### [WHAT THIS TASK INVOLVES]
For each line in the data below that has the word "rests", copy that line.

[INFORMATION PROVIDED — start]

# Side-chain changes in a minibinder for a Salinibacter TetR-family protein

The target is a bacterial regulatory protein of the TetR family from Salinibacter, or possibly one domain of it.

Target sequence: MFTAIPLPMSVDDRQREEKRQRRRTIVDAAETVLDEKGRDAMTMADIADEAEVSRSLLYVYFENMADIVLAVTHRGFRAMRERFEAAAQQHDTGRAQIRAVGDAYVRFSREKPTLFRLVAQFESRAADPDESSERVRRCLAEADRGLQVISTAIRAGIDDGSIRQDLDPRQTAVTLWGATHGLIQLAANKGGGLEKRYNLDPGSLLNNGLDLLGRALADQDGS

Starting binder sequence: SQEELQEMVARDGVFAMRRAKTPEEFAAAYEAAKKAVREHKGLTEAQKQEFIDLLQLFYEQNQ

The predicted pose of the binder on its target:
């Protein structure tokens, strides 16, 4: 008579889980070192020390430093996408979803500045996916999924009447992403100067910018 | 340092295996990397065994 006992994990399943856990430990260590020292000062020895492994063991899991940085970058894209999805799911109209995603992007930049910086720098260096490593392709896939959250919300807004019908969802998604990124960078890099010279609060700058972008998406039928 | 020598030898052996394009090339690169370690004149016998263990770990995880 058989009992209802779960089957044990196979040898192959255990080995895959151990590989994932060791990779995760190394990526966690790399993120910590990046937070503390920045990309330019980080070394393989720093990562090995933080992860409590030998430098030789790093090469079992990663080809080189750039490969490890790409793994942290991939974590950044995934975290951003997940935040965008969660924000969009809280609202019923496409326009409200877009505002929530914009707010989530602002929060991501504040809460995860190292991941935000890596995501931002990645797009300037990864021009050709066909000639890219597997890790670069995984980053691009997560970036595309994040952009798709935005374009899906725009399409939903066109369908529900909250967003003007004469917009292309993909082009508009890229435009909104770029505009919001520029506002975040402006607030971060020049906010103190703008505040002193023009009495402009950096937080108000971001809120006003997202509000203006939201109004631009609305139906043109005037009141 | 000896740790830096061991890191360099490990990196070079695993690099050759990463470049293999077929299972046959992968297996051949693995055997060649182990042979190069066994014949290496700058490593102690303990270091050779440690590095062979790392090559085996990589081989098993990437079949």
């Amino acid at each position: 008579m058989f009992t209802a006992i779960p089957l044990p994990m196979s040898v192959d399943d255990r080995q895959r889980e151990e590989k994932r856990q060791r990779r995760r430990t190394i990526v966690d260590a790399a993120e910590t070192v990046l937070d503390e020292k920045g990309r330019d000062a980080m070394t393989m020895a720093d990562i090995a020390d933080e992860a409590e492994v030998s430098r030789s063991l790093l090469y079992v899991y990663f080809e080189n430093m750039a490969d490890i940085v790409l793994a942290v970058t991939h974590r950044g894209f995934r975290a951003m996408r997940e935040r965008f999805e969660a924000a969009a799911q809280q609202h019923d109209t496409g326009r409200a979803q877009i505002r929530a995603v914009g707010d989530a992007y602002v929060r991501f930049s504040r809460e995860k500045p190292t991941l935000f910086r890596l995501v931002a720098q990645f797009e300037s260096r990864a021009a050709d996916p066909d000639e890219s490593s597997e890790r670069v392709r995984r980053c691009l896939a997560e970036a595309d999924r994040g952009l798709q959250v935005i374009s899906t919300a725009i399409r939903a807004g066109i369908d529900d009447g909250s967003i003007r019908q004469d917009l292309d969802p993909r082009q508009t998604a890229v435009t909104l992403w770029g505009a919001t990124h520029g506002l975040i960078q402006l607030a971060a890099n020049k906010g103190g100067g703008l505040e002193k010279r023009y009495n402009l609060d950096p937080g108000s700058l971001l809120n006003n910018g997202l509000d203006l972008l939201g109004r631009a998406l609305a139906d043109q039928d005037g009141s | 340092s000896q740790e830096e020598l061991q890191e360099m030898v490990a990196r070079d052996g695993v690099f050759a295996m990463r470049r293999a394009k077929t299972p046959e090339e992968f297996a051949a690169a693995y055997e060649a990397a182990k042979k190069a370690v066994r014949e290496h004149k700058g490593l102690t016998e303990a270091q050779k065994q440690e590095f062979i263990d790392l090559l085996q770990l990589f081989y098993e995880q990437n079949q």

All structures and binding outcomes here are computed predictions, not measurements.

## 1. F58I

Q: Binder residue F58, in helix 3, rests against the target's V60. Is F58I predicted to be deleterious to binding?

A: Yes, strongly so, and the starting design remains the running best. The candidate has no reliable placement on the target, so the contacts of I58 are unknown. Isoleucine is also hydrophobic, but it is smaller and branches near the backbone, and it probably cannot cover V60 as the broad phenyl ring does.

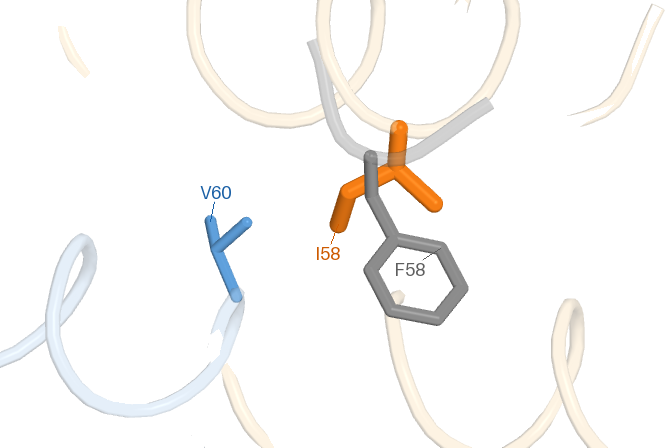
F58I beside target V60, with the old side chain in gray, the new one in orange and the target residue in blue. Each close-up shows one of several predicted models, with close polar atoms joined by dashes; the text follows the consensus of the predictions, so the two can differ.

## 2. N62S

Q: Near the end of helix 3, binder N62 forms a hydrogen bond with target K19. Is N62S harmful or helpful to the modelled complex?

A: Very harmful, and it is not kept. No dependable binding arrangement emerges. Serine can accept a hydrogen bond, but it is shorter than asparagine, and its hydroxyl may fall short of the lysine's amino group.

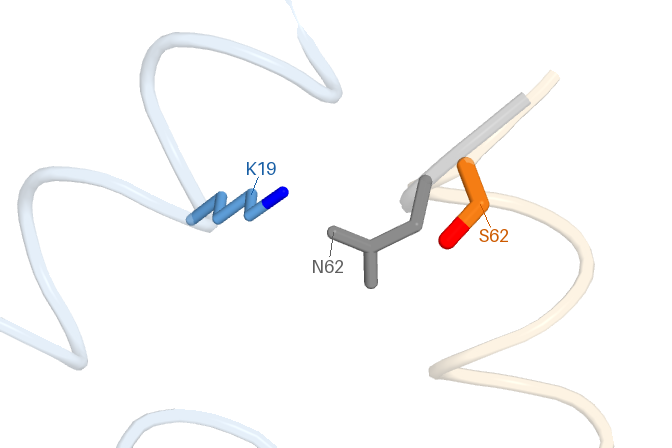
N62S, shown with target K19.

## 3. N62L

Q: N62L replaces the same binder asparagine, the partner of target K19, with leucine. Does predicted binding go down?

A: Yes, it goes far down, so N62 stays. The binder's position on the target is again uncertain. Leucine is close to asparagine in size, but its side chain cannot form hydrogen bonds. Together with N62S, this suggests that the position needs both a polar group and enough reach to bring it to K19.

[INFORMATION PROVIDED — finish]
[INFORMATION PROVIDED — start]

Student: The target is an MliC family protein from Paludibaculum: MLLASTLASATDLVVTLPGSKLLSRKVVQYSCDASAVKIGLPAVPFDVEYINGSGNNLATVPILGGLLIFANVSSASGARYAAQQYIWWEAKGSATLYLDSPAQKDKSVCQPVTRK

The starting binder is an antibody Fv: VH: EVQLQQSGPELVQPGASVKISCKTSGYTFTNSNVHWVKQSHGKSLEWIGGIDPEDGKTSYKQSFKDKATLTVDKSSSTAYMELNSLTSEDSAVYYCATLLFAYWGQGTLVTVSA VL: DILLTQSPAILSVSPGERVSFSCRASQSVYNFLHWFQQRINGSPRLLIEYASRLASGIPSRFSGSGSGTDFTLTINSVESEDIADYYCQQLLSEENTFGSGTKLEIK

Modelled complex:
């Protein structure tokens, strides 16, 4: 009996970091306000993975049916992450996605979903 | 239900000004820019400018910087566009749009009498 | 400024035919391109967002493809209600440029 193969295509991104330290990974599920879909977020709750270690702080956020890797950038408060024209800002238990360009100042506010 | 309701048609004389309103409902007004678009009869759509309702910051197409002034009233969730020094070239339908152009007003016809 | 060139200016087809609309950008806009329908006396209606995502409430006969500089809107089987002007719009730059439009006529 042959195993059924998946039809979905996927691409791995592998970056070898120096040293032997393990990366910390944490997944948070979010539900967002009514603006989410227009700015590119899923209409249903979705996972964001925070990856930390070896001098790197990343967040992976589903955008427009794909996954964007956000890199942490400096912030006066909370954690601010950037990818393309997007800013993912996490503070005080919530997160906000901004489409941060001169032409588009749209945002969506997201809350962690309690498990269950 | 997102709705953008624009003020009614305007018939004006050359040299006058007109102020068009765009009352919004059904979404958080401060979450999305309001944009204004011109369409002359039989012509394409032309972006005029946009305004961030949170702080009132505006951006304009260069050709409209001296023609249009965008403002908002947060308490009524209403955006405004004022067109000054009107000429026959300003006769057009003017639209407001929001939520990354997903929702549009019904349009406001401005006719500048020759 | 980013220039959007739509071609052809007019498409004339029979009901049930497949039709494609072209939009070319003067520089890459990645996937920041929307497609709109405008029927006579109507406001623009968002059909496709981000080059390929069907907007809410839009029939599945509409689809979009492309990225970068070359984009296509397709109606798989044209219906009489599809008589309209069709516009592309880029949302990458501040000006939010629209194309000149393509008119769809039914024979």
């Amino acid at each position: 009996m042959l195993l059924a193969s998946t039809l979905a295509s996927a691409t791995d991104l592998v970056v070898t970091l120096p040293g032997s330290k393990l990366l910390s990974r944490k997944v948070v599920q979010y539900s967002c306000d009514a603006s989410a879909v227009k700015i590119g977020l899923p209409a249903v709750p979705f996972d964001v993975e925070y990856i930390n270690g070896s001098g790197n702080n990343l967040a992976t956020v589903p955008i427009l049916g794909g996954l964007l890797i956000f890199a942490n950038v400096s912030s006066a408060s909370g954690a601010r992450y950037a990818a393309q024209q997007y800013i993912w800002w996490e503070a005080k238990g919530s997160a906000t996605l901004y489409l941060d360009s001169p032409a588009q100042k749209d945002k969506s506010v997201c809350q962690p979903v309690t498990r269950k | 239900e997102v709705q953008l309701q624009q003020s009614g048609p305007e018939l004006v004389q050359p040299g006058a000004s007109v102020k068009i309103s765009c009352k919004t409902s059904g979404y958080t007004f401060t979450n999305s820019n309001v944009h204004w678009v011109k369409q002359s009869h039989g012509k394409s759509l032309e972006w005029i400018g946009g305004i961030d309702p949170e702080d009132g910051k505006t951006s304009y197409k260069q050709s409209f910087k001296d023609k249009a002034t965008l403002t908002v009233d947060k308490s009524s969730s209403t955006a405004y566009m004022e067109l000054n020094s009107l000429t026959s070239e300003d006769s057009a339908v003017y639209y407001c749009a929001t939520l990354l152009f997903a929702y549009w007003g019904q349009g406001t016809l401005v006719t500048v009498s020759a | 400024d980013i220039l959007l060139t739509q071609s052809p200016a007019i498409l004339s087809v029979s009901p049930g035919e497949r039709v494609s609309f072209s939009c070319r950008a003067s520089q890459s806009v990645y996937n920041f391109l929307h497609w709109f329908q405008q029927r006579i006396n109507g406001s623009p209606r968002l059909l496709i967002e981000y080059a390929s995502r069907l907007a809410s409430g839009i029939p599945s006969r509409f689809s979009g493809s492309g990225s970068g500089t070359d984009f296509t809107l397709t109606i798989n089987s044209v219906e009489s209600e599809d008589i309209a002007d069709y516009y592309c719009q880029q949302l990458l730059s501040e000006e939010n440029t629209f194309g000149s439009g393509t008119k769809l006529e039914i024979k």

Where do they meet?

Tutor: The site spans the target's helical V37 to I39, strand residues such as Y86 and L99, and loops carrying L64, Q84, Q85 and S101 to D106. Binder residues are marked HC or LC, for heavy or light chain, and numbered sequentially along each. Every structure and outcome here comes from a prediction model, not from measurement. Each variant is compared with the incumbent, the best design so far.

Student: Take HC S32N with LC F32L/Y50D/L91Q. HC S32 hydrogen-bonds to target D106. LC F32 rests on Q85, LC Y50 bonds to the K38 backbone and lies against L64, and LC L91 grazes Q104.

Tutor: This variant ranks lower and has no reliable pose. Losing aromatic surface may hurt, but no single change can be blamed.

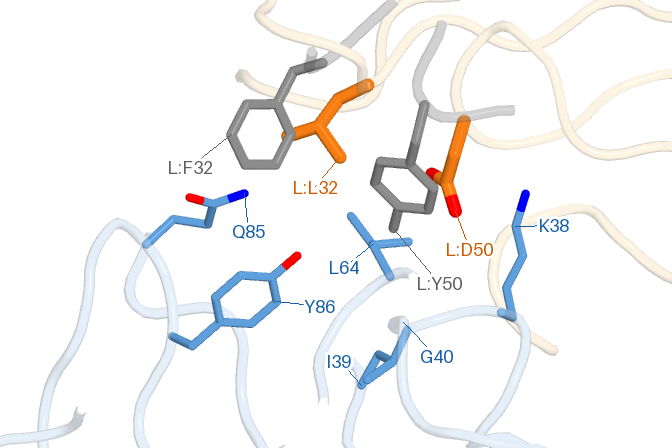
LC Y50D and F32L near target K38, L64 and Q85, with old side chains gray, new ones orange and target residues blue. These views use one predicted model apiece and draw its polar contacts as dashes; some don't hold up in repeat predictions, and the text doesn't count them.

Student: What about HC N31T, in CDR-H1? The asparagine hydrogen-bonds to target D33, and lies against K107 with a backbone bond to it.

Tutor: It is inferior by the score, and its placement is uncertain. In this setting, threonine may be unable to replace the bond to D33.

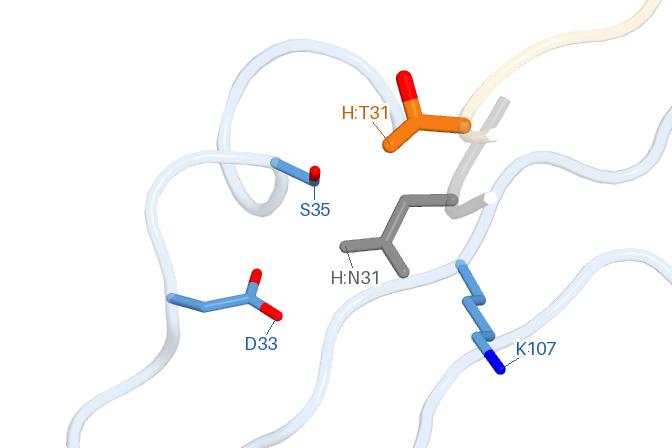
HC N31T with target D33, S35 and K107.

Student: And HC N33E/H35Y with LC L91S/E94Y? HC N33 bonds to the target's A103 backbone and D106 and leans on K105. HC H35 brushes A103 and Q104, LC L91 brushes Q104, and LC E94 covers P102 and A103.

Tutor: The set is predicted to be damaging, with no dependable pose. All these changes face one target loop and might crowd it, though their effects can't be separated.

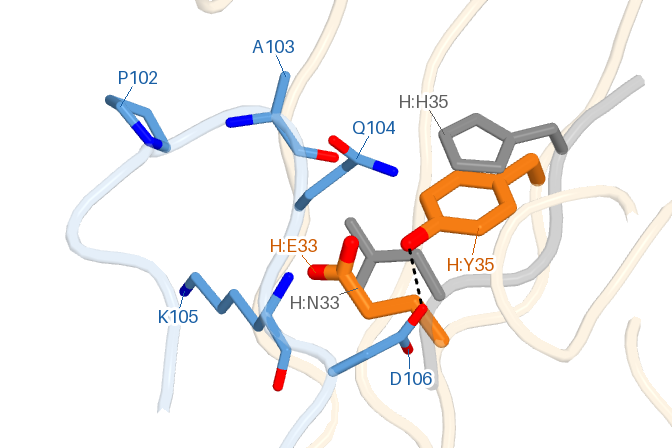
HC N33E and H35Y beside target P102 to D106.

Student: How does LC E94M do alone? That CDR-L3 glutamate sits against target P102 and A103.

[INFORMATION PROVIDED — finish]

### [OUTPUT FOR THIS EXERCISE]
Q: Binder residue F58, in helix 3, rests against the target's V60. Is F58I predicted to be deleterious to binding?
Student: Take HC S32N with LC F32L/Y50D/L91Q. HC S32 hydrogen-bonds to target D106. LC F32 rests on Q85, LC Y50 bonds to the K38 backbone and lies against L64, and LC L91 grazes Q104.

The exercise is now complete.